*Activity:*
Go through the listing and copy each line with the string "does".

•••••

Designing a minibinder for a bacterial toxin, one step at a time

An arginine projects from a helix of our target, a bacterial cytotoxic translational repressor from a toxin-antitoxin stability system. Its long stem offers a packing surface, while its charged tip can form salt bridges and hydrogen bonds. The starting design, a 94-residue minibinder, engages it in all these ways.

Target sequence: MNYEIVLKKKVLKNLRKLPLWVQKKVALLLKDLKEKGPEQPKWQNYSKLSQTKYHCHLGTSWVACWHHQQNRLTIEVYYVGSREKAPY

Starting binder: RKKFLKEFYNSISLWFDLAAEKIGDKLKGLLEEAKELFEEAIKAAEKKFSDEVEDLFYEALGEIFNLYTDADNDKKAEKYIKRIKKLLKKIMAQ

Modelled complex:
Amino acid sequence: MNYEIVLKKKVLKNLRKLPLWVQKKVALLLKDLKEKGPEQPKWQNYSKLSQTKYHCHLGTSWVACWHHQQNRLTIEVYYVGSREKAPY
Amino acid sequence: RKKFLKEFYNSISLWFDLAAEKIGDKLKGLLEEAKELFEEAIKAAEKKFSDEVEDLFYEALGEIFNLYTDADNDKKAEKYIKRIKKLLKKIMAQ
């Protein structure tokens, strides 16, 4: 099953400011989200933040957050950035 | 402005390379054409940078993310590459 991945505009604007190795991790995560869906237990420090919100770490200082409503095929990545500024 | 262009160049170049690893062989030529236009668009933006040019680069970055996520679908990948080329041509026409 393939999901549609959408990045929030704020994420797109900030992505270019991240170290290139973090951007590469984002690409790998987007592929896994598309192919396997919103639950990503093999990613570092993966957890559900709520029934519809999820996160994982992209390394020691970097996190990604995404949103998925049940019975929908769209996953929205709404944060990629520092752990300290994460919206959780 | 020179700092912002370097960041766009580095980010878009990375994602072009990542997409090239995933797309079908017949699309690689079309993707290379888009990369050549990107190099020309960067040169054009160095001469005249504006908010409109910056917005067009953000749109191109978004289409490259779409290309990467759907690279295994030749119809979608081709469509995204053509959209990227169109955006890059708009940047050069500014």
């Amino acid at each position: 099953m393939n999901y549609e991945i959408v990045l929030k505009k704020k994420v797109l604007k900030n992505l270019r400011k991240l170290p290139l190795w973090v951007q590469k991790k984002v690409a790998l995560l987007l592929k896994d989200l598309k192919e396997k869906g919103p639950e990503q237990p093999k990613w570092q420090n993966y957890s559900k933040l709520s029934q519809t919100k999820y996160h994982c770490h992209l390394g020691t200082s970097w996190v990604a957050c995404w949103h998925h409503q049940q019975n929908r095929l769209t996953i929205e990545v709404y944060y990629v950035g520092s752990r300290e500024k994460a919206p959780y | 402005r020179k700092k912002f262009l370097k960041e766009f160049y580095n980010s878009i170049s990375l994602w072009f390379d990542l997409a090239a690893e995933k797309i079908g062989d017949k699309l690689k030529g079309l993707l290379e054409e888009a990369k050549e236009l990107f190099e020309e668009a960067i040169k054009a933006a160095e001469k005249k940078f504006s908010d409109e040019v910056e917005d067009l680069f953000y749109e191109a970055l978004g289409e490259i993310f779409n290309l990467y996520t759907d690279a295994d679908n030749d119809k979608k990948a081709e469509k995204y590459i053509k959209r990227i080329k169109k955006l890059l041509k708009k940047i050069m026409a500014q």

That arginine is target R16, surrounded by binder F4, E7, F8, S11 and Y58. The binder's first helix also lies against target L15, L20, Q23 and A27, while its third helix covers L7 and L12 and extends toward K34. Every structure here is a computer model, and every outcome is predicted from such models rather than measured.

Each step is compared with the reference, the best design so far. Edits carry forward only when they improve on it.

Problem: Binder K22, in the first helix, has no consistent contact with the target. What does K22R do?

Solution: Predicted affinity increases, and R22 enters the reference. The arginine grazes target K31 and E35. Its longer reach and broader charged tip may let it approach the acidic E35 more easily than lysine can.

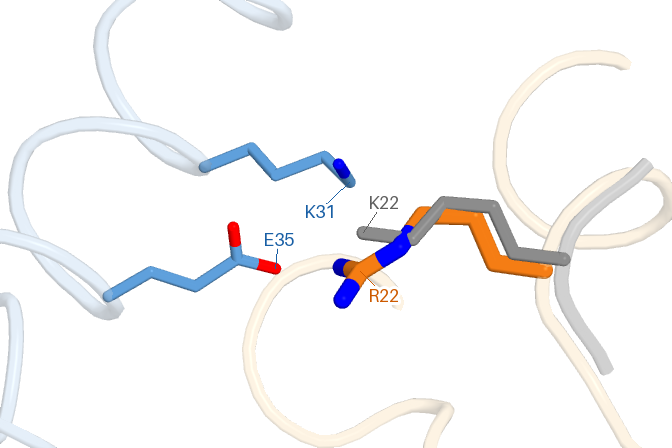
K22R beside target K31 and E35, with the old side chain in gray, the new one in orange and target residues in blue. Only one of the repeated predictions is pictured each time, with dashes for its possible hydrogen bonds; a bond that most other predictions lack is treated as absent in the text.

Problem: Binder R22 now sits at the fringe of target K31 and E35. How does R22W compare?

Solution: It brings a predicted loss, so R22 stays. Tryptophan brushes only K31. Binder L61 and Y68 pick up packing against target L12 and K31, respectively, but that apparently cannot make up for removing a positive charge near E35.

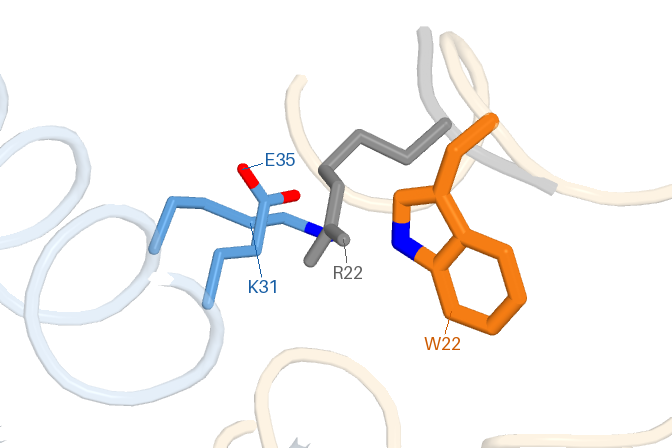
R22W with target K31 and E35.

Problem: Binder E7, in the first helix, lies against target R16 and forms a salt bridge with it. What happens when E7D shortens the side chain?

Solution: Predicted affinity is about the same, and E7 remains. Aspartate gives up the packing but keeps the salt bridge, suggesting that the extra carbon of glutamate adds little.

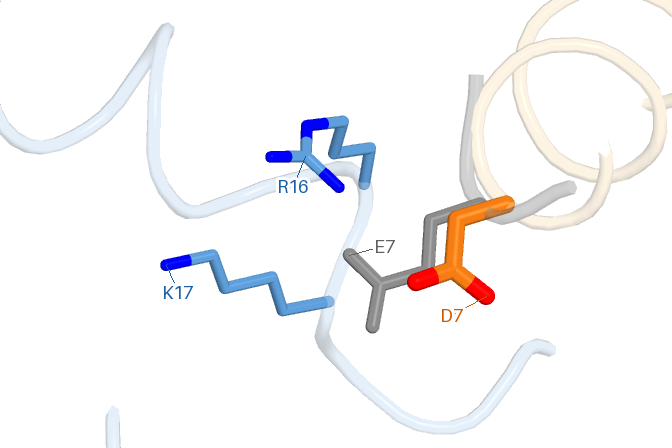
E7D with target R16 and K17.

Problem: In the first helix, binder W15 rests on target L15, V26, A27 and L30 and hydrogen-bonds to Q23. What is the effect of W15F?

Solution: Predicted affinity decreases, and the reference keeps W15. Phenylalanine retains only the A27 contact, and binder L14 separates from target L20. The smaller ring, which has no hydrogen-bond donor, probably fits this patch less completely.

•••••

*Response box:*
Problem: Binder K22, in the first helix, has no consistent contact with the target. What does K22R do?
Problem: Binder R22 now sits at the fringe of target K31 and E35. How does R22W compare?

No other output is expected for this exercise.